> _To do_
None of the images should appear in your copy. Transcribe the data in full.

[Opening Supplied records section]

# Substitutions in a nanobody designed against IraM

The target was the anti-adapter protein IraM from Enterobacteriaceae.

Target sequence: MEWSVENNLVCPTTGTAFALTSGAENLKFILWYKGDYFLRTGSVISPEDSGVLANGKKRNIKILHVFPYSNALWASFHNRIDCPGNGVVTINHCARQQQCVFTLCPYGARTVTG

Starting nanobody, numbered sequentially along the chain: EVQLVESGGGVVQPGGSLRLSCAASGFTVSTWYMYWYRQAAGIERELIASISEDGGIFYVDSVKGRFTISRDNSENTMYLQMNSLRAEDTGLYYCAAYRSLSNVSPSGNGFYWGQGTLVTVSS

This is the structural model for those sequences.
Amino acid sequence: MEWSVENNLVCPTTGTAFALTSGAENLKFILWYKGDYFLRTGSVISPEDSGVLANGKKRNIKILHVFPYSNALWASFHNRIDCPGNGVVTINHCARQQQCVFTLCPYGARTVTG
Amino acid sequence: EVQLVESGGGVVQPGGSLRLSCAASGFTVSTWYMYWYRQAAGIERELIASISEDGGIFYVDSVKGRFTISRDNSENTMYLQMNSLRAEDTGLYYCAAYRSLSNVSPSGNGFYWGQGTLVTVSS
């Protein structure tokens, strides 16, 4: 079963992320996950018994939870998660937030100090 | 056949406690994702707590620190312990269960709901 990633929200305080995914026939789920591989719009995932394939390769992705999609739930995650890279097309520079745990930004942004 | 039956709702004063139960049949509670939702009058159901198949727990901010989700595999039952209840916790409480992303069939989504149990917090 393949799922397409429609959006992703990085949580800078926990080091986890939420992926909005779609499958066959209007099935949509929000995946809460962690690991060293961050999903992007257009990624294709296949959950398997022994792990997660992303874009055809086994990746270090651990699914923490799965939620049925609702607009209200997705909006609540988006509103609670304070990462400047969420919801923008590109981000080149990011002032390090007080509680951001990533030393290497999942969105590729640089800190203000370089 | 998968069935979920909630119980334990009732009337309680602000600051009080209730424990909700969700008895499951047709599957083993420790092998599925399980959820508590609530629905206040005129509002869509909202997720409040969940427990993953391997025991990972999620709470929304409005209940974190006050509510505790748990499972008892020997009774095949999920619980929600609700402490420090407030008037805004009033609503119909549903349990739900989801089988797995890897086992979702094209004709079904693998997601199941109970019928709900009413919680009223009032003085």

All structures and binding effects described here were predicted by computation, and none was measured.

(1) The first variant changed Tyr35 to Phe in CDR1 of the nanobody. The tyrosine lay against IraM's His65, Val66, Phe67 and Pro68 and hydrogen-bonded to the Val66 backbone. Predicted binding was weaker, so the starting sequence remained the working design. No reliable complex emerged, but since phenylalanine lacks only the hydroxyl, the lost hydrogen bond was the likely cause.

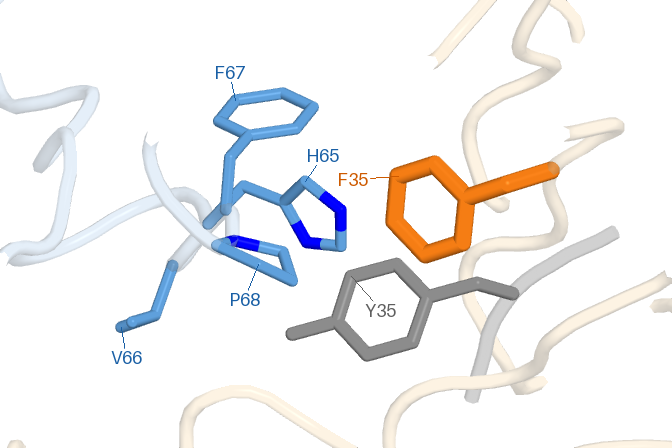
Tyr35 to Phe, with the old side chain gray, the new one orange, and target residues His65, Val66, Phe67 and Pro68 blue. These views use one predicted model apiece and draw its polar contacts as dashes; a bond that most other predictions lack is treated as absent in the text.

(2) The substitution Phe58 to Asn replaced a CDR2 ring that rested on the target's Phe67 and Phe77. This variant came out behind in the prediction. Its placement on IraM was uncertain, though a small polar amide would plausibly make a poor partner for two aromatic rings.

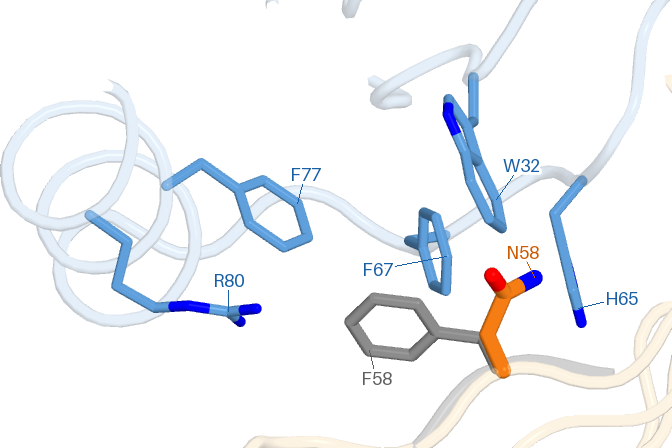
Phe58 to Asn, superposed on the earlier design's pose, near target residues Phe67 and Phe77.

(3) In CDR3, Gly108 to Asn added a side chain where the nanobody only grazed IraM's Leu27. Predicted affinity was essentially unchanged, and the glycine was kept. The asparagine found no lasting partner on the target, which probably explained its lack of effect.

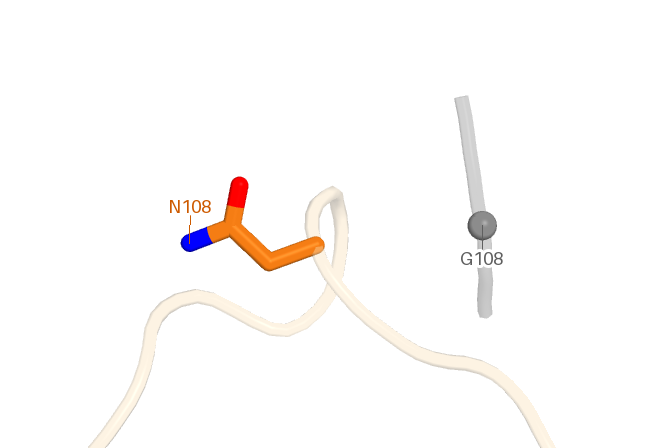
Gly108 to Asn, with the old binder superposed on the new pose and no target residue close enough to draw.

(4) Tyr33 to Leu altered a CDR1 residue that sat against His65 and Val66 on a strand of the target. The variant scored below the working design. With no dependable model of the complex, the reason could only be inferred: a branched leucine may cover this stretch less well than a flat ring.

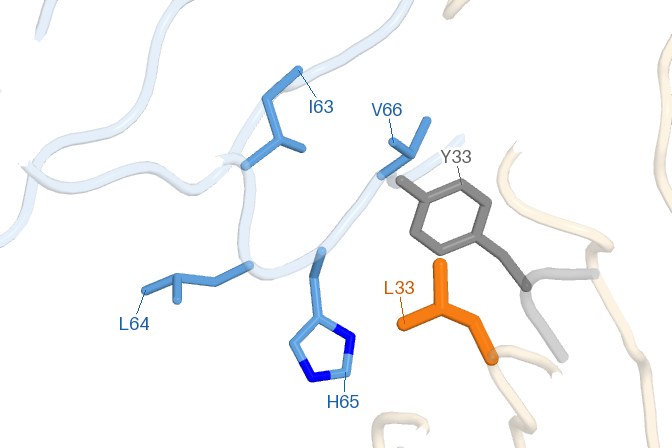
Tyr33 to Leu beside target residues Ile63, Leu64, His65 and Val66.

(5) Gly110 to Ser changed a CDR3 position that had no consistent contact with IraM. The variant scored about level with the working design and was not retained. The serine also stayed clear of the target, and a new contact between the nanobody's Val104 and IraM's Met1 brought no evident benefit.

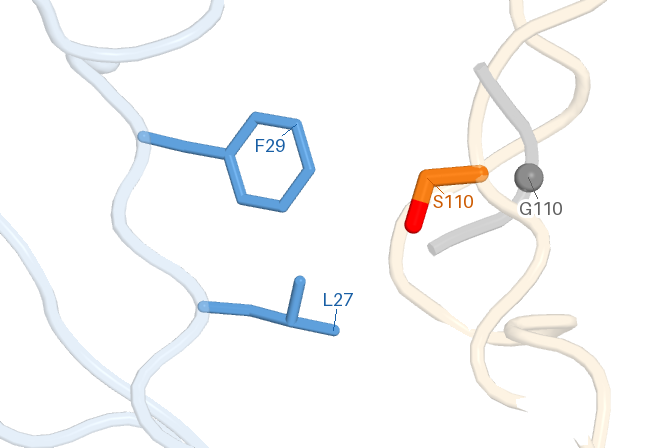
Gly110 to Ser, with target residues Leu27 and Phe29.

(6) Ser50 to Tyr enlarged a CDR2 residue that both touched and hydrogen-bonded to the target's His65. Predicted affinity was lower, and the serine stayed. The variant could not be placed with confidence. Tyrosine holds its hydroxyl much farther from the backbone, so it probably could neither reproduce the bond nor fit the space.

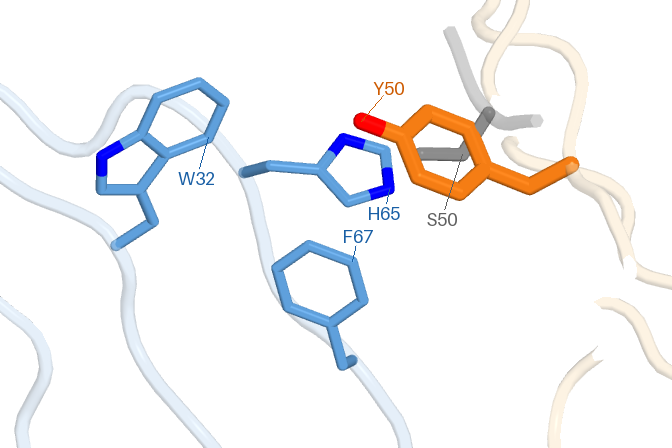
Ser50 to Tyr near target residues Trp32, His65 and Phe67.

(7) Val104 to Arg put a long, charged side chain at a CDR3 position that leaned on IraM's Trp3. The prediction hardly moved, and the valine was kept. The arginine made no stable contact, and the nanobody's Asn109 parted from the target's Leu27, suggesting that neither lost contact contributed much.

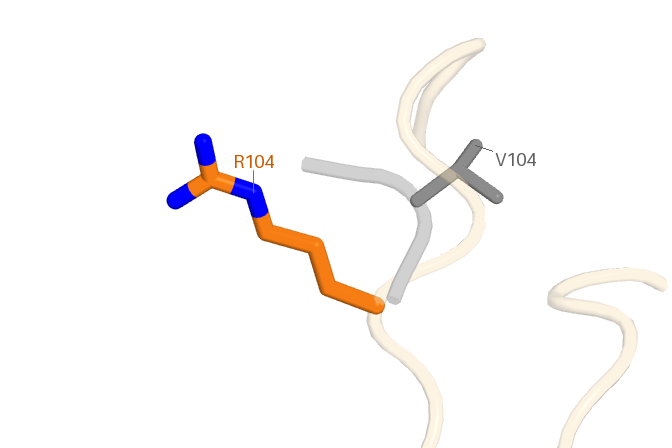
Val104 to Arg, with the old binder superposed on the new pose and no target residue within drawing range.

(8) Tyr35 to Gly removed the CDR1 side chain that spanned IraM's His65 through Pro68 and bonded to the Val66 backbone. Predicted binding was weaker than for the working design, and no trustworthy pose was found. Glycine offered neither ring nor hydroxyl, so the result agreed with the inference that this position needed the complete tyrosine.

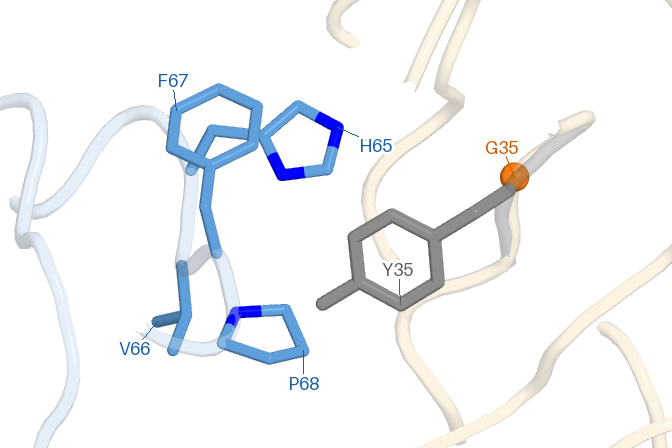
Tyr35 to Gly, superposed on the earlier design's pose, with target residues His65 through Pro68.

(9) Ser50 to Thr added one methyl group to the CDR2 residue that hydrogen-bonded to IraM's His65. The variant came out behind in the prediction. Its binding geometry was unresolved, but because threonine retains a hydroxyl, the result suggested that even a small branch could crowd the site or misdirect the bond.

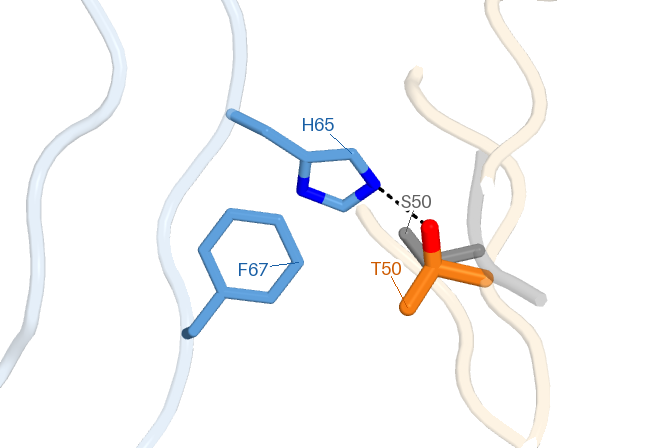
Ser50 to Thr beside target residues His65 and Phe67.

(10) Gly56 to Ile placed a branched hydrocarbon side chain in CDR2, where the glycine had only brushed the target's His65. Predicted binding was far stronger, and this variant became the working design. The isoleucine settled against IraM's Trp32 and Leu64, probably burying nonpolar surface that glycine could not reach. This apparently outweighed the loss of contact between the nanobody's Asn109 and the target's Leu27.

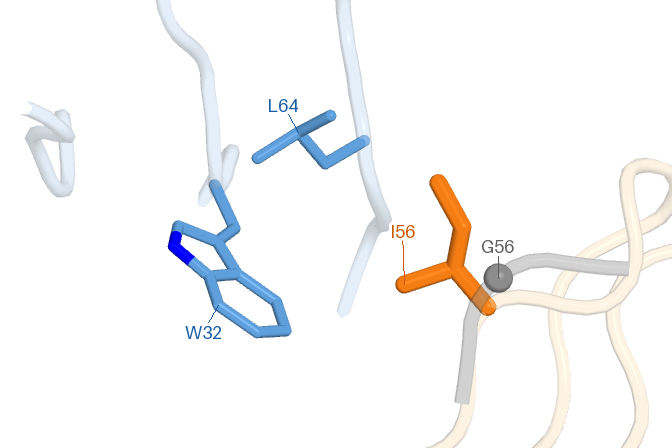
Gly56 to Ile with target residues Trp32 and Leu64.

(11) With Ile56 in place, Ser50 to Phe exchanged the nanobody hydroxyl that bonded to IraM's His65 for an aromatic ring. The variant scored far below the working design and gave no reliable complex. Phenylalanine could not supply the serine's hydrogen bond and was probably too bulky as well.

[Closing Supplied records section]

> _Written reply_
# Substitutions in a nanobody designed against IraM

The target was the anti-adapter protein IraM from Enterobacteriaceae.

Target sequence: MEWSVENNLVCPTTGTAFALTSGAENLKFILWYKGDYFLRTGSVISPEDSGVLANGKKRNIKILHVFPYSNALWASFHNRIDCPGNGVVTINHCARQQQCVFTLCPYGARTVTG

Starting nanobody, numbered sequentially along the chain: EVQLVESGGGVVQPGGSLRLSCAASGFTVSTWYMYWYRQAAGIERELIASISEDGGIFYVDSVKGRFTISRDNSENTMYLQMNSLRAEDTGLYYCAAYRSLSNVSPSGNGFYWGQGTLVTVSS

This is the structural model for those sequences.
Amino acid sequence: MEWSVENNLVCPTTGTAFALTSGAENLKFILWYKGDYFLRTGSVISPEDSGVLANGKKRNIKILHVFPYSNALWASFHNRIDCPGNGVVTINHCARQQQCVFTLCPYGARTVTG
Amino acid sequence: EVQLVESGGGVVQPGGSLRLSCAASGFTVSTWYMYWYRQAAGIERELIASISEDGGIFYVDSVKGRFTISRDNSENTMYLQMNSLRAEDTGLYYCAAYRSLSNVSPSGNGFYWGQGTLVTVSS
């Protein structure tokens, strides 16, 4: 079963992320996950018994939870998660937030100090 | 056949406690994702707590620190312990269960709901 990633929200305080995914026939789920591989719009995932394939390769992705999609739930995650890279097309520079745990930004942004 | 039956709702004063139960049949509670939702009058159901198949727990901010989700595999039952209840916790409480992303069939989504149990917090 393949799922397409429609959006992703990085949580800078926990080091986890939420992926909005779609499958066959209007099935949509929000995946809460962690690991060293961050999903992007257009990624294709296949959950398997022994792990997660992303874009055809086994990746270090651990699914923490799965939620049925609702607009209200997705909006609540988006509103609670304070990462400047969420919801923008590109981000080149990011002032390090007080509680951001990533030393290497999942969105590729640089800190203000370089 | 998968069935979920909630119980334990009732009337309680602000600051009080209730424990909700969700008895499951047709599957083993420790092998599925399980959820508590609530629905206040005129509002869509909202997720409040969940427990993953391997025991990972999620709470929304409005209940974190006050509510505790748990499972008892020997009774095949999920619980929600609700402490420090407030008037805004009033609503119909549903349990739900989801089988797995890897086992979702094209004709079904693998997601199941109970019928709900009413919680009223009032003085």

All structures and binding effects described here were predicted by computation, and none was measured.

(1) The first variant changed Tyr35 to Phe in CDR1 of the nanobody. The tyrosine lay against IraM's His65, Val66, Phe67 and Pro68 and hydrogen-bonded to the Val66 backbone. Predicted binding was weaker, so the starting sequence remained the working design. No reliable complex emerged, but since phenylalanine lacks only the hydroxyl, the lost hydrogen bond was the likely cause.

Tyr35 to Phe, with the old side chain gray, the new one orange, and target residues His65, Val66, Phe67 and Pro68 blue. These views use one predicted model apiece and draw its polar contacts as dashes; a bond that most other predictions lack is treated as absent in the text.

(2) The substitution Phe58 to Asn replaced a CDR2 ring that rested on the target's Phe67 and Phe77. This variant came out behind in the prediction. Its placement on IraM was uncertain, though a small polar amide would plausibly make a poor partner for two aromatic rings.

Phe58 to Asn, superposed on the earlier design's pose, near target residues Phe67 and Phe77.

(3) In CDR3, Gly108 to Asn added a side chain where the nanobody only grazed IraM's Leu27. Predicted affinity was essentially unchanged, and the glycine was kept. The asparagine found no lasting partner on the target, which probably explained its lack of effect.

Gly108 to Asn, with the old binder superposed on the new pose and no target residue close enough to draw.

(4) Tyr33 to Leu altered a CDR1 residue that sat against His65 and Val66 on a strand of the target. The variant scored below the working design. With no dependable model of the complex, the reason could only be inferred: a branched leucine may cover this stretch less well than a flat ring.

Tyr33 to Leu beside target residues Ile63, Leu64, His65 and Val66.

(5) Gly110 to Ser changed a CDR3 position that had no consistent contact with IraM. The variant scored about level with the working design and was not retained. The serine also stayed clear of the target, and a new contact between the nanobody's Val104 and IraM's Met1 brought no evident benefit.

Gly110 to Ser, with target residues Leu27 and Phe29.

(6) Ser50 to Tyr enlarged a CDR2 residue that both touched and hydrogen-bonded to the target's His65. Predicted affinity was lower, and the serine stayed. The variant could not be placed with confidence. Tyrosine holds its hydroxyl much farther from the backbone, so it probably could neither reproduce the bond nor fit the space.

Ser50 to Tyr near target residues Trp32, His65 and Phe67.

(7) Val104 to Arg put a long, charged side chain at a CDR3 position that leaned on IraM's Trp3. The prediction hardly moved, and the valine was kept. The arginine made no stable contact, and the nanobody's Asn109 parted from the target's Leu27, suggesting that neither lost contact contributed much.

Val104 to Arg, with the old binder superposed on the new pose and no target residue within drawing range.

(8) Tyr35 to Gly removed the CDR1 side chain that spanned IraM's His65 through Pro68 and bonded to the Val66 backbone. Predicted binding was weaker than for the working design, and no trustworthy pose was found. Glycine offered neither ring nor hydroxyl, so the result agreed with the inference that this position needed the complete tyrosine.

Tyr35 to Gly, superposed on the earlier design's pose, with target residues His65 through Pro68.

(9) Ser50 to Thr added one methyl group to the CDR2 residue that hydrogen-bonded to IraM's His65. The variant came out behind in the prediction. Its binding geometry was unresolved, but because threonine retains a hydroxyl, the result suggested that even a small branch could crowd the site or misdirect the bond.

Ser50 to Thr beside target residues His65 and Phe67.

(10) Gly56 to Ile placed a branched hydrocarbon side chain in CDR2, where the glycine had only brushed the target's His65. Predicted binding was far stronger, and this variant became the working design. The isoleucine settled against IraM's Trp32 and Leu64, probably burying nonpolar surface that glycine could not reach. This apparently outweighed the loss of contact between the nanobody's Asn109 and the target's Leu27.

Gly56 to Ile with target residues Trp32 and Leu64.

(11) With Ile56 in place, Ser50 to Phe exchanged the nanobody hydroxyl that bonded to IraM's His65 for an aromatic ring. The variant scored far below the working design and gave no reliable complex. Phenylalanine could not supply the serine's hydrogen bond and was probably too bulky as well.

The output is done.